**Your task:** Starting with the line that holds "This change replaces" and stopping after the line that holds "K32 in CDR1", repeat the lines below word for word, without the pictures.

Extracted records
━━━━━━

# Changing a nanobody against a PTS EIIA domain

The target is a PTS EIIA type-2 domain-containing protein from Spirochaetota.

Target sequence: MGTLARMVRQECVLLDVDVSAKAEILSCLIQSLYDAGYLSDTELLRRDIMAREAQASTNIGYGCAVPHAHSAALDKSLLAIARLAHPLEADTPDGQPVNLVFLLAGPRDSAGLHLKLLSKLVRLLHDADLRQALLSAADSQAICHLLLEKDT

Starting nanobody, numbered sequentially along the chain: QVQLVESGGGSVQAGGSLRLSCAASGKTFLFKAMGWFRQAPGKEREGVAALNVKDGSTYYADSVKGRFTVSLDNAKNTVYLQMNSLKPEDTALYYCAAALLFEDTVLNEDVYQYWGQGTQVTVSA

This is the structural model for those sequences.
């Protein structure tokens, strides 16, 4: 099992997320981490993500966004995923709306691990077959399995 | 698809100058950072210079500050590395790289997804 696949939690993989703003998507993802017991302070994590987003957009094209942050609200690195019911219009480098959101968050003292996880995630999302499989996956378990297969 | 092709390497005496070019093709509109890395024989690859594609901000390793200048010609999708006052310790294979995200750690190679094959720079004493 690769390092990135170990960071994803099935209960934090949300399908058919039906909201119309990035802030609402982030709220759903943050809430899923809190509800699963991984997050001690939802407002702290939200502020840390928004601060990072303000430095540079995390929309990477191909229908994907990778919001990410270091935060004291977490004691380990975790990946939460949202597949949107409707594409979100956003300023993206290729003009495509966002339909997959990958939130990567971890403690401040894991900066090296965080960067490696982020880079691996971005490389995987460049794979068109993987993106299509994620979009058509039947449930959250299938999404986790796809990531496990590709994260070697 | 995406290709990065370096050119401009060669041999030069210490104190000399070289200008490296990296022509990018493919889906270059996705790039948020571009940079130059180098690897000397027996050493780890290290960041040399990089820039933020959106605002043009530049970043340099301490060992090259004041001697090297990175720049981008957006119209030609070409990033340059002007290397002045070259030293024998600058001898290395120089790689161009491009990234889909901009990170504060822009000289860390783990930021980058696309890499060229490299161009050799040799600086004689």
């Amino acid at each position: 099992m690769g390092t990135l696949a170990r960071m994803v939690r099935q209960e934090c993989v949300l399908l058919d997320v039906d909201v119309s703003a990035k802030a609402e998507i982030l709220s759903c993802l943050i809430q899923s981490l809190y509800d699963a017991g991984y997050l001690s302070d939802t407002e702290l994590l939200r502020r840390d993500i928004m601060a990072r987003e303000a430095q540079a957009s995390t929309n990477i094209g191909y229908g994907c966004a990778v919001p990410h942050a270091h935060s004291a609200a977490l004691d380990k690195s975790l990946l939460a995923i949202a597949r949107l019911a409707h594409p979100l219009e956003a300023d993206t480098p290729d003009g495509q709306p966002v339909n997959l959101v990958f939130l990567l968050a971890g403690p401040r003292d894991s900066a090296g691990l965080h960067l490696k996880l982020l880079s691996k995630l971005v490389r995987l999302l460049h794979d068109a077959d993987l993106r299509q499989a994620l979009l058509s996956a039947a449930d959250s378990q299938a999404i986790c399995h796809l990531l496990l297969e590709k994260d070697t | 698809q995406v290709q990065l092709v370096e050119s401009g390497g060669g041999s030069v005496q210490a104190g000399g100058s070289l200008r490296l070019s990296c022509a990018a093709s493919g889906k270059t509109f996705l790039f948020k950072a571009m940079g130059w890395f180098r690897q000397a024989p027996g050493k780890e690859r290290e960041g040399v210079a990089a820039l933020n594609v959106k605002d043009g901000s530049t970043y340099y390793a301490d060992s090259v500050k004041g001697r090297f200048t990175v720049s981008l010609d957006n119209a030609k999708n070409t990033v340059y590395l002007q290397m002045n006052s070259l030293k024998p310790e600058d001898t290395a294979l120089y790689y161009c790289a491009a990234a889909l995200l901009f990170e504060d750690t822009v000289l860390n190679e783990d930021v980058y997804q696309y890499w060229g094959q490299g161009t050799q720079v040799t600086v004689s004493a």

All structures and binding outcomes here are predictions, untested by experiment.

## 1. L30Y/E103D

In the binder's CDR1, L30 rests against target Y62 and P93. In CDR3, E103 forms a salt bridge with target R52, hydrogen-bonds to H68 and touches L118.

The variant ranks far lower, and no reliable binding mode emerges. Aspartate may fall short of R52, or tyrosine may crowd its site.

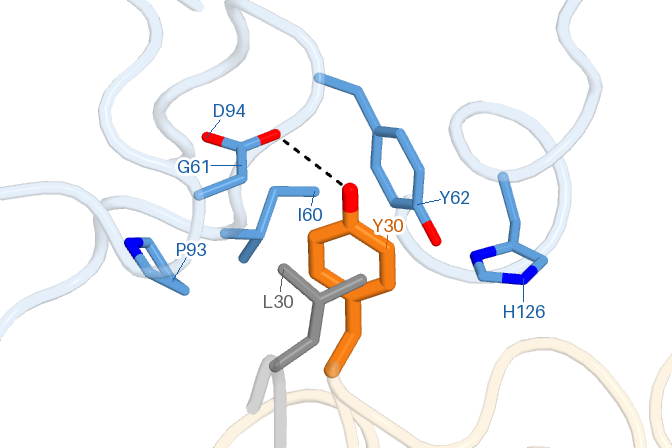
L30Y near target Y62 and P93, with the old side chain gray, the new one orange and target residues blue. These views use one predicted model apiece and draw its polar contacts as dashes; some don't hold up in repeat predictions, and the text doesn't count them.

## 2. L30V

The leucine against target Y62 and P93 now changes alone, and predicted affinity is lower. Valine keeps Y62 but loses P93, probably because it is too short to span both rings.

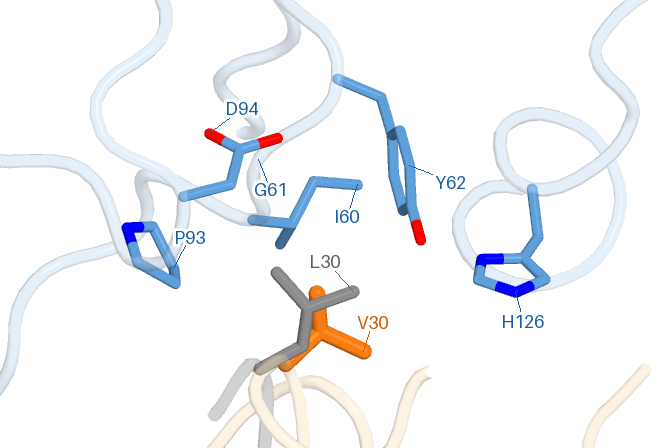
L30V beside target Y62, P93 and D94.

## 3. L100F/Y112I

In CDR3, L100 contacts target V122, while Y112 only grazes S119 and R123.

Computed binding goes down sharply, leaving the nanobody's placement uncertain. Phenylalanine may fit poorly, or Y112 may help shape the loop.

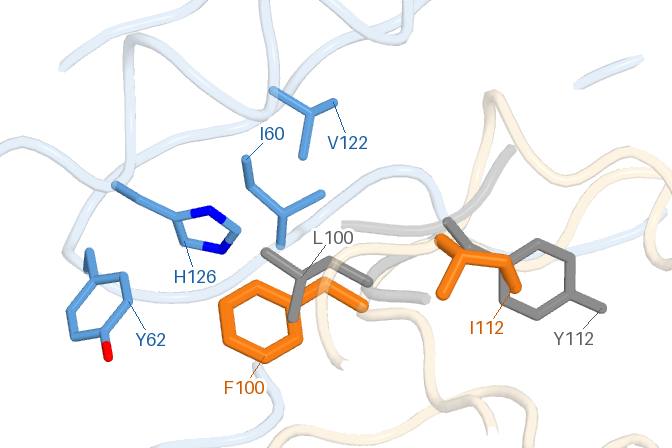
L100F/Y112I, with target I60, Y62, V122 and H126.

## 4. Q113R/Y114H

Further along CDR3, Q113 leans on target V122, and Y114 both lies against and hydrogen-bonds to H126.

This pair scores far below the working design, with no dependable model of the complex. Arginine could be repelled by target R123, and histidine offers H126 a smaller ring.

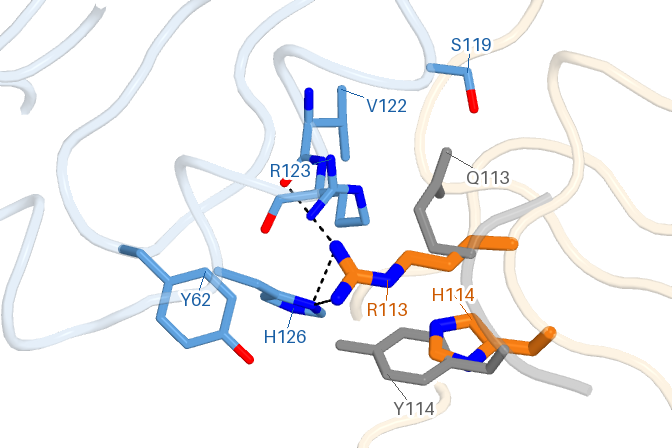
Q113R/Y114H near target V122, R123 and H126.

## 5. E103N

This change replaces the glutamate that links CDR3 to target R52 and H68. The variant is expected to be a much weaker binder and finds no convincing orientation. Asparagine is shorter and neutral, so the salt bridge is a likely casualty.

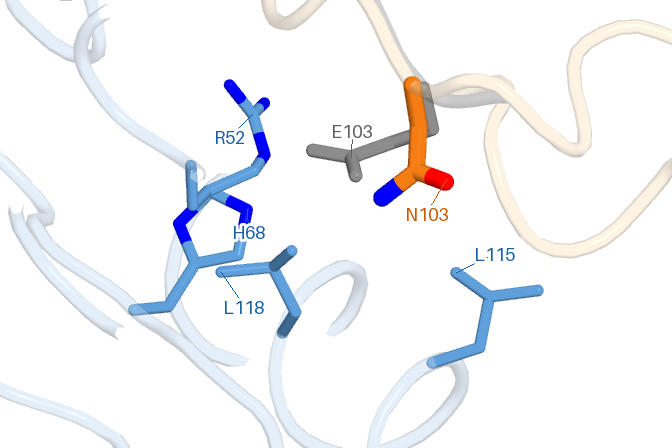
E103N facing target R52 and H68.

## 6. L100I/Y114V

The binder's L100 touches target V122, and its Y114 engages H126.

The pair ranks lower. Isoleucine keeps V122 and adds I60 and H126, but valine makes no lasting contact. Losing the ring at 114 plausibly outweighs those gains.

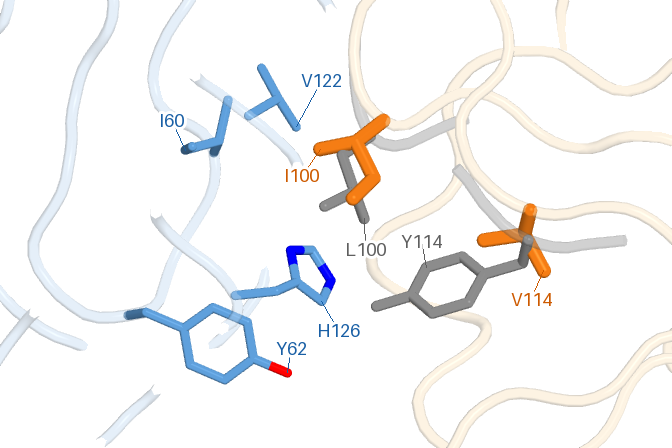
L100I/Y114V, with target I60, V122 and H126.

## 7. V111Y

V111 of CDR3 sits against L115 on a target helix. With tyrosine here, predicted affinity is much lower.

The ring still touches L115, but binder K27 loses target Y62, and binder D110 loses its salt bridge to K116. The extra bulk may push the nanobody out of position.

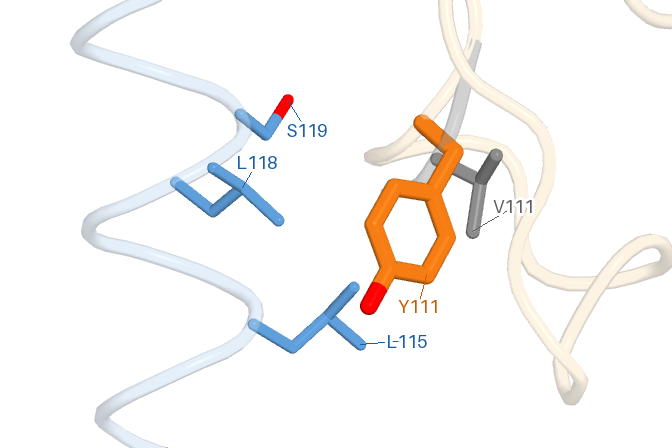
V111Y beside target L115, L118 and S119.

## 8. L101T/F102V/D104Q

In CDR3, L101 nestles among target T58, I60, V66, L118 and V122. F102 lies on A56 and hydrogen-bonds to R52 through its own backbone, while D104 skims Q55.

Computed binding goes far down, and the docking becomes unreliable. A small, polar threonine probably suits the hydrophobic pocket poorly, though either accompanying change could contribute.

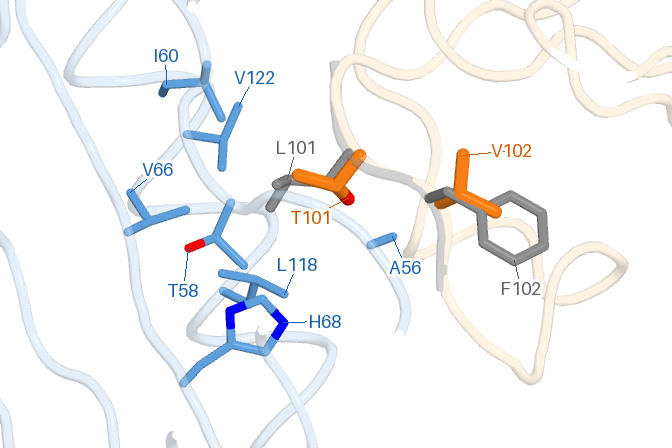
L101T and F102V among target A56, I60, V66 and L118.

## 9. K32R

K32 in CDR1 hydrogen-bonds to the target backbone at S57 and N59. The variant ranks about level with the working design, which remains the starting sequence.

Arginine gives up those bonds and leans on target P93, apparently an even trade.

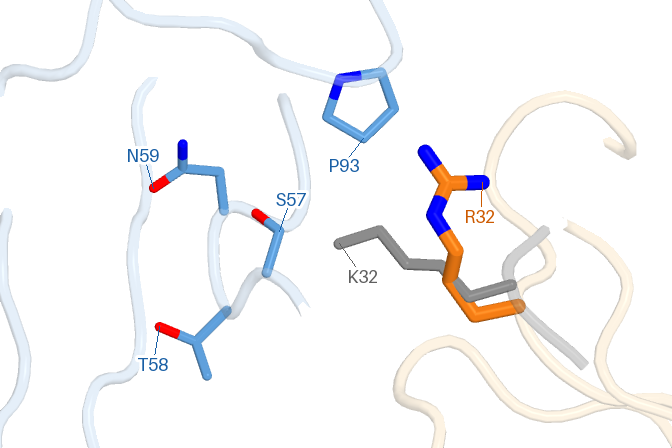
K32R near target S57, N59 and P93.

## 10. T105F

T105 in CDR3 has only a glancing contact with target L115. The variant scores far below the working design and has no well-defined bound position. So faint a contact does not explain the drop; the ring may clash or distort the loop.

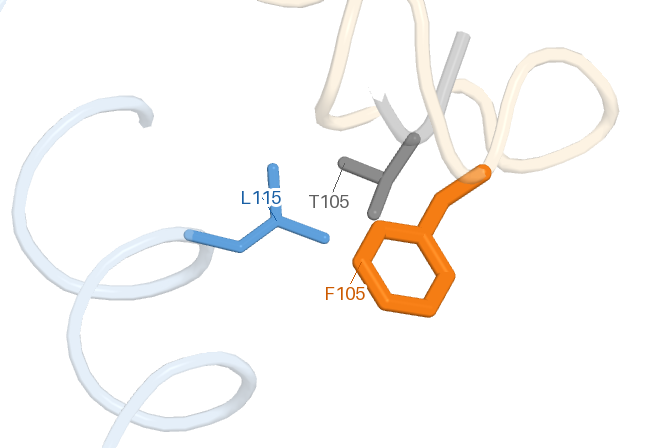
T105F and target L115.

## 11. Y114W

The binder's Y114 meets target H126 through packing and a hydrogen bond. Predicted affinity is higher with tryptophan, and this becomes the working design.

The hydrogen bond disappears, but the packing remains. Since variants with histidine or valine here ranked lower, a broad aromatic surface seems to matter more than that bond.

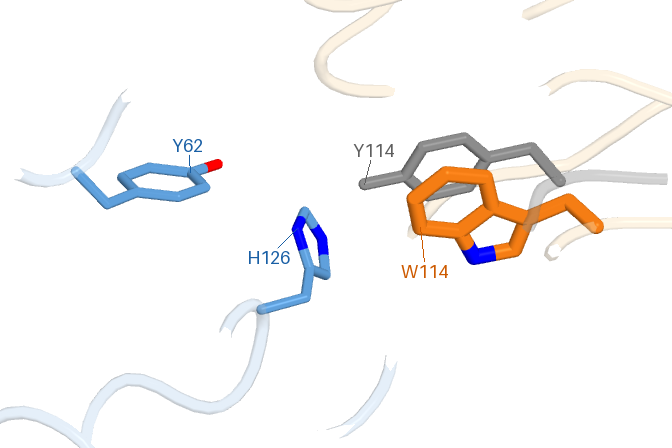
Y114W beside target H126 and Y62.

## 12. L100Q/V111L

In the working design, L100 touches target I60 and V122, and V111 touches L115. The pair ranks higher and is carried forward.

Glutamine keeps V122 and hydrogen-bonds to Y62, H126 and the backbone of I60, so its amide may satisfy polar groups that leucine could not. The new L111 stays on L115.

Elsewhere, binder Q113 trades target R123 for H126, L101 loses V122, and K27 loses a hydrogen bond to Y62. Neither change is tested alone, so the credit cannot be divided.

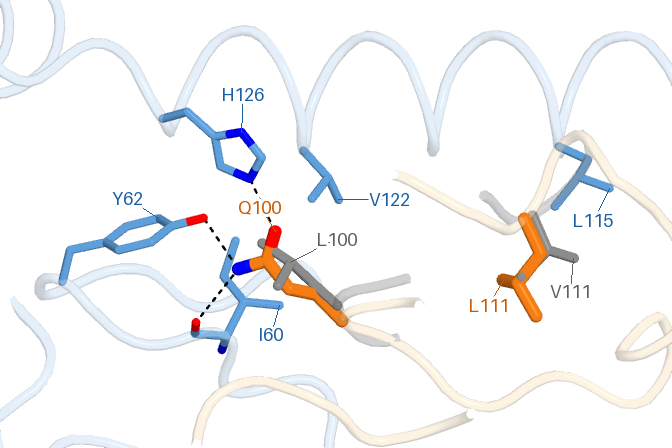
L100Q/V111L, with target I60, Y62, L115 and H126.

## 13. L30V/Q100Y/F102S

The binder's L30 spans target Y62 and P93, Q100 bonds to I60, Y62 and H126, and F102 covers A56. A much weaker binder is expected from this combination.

━━━━━━

**Exercise solution:**
This change replaces the glutamate that links CDR3 to target R52 and H68. The variant is expected to be a much weaker binder and finds no convincing orientation. Asparagine is shorter and neutral, so the salt bridge is a likely casualty.

E103N facing target R52 and H68.

## 6. L100I/Y114V

The binder's L100 touches target V122, and its Y114 engages H126.

The pair ranks lower. Isoleucine keeps V122 and adds I60 and H126, but valine makes no lasting contact. Losing the ring at 114 plausibly outweighs those gains.

L100I/Y114V, with target I60, V122 and H126.

## 7. V111Y

V111 of CDR3 sits against L115 on a target helix. With tyrosine here, predicted affinity is much lower.

The ring still touches L115, but binder K27 loses target Y62, and binder D110 loses its salt bridge to K116. The extra bulk may push the nanobody out of position.

V111Y beside target L115, L118 and S119.

## 8. L101T/F102V/D104Q

In CDR3, L101 nestles among target T58, I60, V66, L118 and V122. F102 lies on A56 and hydrogen-bonds to R52 through its own backbone, while D104 skims Q55.

Computed binding goes far down, and the docking becomes unreliable. A small, polar threonine probably suits the hydrophobic pocket poorly, though either accompanying change could contribute.

L101T and F102V among target A56, I60, V66 and L118.

## 9. K32R

K32 in CDR1 hydrogen-bonds to the target backbone at S57 and N59. The variant ranks about level with the working design, which remains the starting sequence.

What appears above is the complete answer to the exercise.